-- Brief --
The entries that follow include a run beginning at the line with "## The two binding helices" and ending at the line with "Candidate 1 combines"; restate that run word for word and leave the rest out.

--- Records to use ---

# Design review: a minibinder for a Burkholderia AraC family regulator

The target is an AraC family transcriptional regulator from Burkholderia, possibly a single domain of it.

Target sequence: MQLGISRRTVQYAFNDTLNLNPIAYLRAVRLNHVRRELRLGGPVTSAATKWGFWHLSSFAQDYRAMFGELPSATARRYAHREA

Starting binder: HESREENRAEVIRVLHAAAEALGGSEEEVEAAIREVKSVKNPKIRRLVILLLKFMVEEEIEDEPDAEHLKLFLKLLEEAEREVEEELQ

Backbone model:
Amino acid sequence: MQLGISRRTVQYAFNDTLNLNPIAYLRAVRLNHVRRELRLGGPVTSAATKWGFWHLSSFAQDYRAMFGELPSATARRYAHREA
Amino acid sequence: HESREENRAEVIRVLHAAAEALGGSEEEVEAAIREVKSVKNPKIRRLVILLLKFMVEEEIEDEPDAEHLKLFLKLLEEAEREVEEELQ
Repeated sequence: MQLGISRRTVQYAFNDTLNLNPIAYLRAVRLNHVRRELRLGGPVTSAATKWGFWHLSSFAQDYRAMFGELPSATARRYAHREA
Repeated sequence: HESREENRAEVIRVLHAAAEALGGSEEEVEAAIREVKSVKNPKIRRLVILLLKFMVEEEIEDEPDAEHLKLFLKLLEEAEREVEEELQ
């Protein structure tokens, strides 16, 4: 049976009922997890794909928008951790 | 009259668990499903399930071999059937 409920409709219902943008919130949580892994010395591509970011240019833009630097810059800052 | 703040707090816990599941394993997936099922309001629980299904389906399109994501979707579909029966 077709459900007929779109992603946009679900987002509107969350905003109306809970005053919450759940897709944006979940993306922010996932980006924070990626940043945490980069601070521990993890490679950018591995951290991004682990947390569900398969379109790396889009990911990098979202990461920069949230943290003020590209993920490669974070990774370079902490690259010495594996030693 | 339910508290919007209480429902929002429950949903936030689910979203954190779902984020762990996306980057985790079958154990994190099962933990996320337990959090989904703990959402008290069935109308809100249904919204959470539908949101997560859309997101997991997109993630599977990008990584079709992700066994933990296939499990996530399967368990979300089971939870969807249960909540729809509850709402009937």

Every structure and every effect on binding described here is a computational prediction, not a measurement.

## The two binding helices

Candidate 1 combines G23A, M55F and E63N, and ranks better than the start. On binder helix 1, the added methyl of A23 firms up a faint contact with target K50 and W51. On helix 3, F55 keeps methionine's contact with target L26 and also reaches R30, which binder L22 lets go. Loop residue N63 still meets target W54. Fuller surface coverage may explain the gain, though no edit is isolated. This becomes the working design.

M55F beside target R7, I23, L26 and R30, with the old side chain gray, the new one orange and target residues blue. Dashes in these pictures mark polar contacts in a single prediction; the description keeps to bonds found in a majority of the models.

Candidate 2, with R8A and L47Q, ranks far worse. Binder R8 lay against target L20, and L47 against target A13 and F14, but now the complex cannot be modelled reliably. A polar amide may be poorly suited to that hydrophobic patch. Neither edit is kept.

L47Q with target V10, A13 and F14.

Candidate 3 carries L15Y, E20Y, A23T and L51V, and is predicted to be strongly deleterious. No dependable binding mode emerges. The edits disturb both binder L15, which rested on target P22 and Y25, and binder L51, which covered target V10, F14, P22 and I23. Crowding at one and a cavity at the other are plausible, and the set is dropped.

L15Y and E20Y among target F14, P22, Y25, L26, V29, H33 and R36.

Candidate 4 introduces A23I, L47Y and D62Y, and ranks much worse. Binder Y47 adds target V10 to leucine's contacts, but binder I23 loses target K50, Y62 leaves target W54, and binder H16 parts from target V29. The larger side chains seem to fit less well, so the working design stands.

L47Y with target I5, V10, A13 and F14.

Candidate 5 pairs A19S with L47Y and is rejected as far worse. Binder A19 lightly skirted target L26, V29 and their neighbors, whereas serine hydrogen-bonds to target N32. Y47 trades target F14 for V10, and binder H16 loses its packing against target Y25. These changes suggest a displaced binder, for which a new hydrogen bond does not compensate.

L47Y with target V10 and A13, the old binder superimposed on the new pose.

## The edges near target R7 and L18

---

-- Answer to the exercise --
## The two binding helices

Candidate 1 combines G23A, M55F and E63N, and ranks better than the start. On binder helix 1, the added methyl of A23 firms up a faint contact with target K50 and W51. On helix 3, F55 keeps methionine's contact with target L26 and also reaches R30, which binder L22 lets go. Loop residue N63 still meets target W54. Fuller surface coverage may explain the gain, though no edit is isolated. This becomes the working design.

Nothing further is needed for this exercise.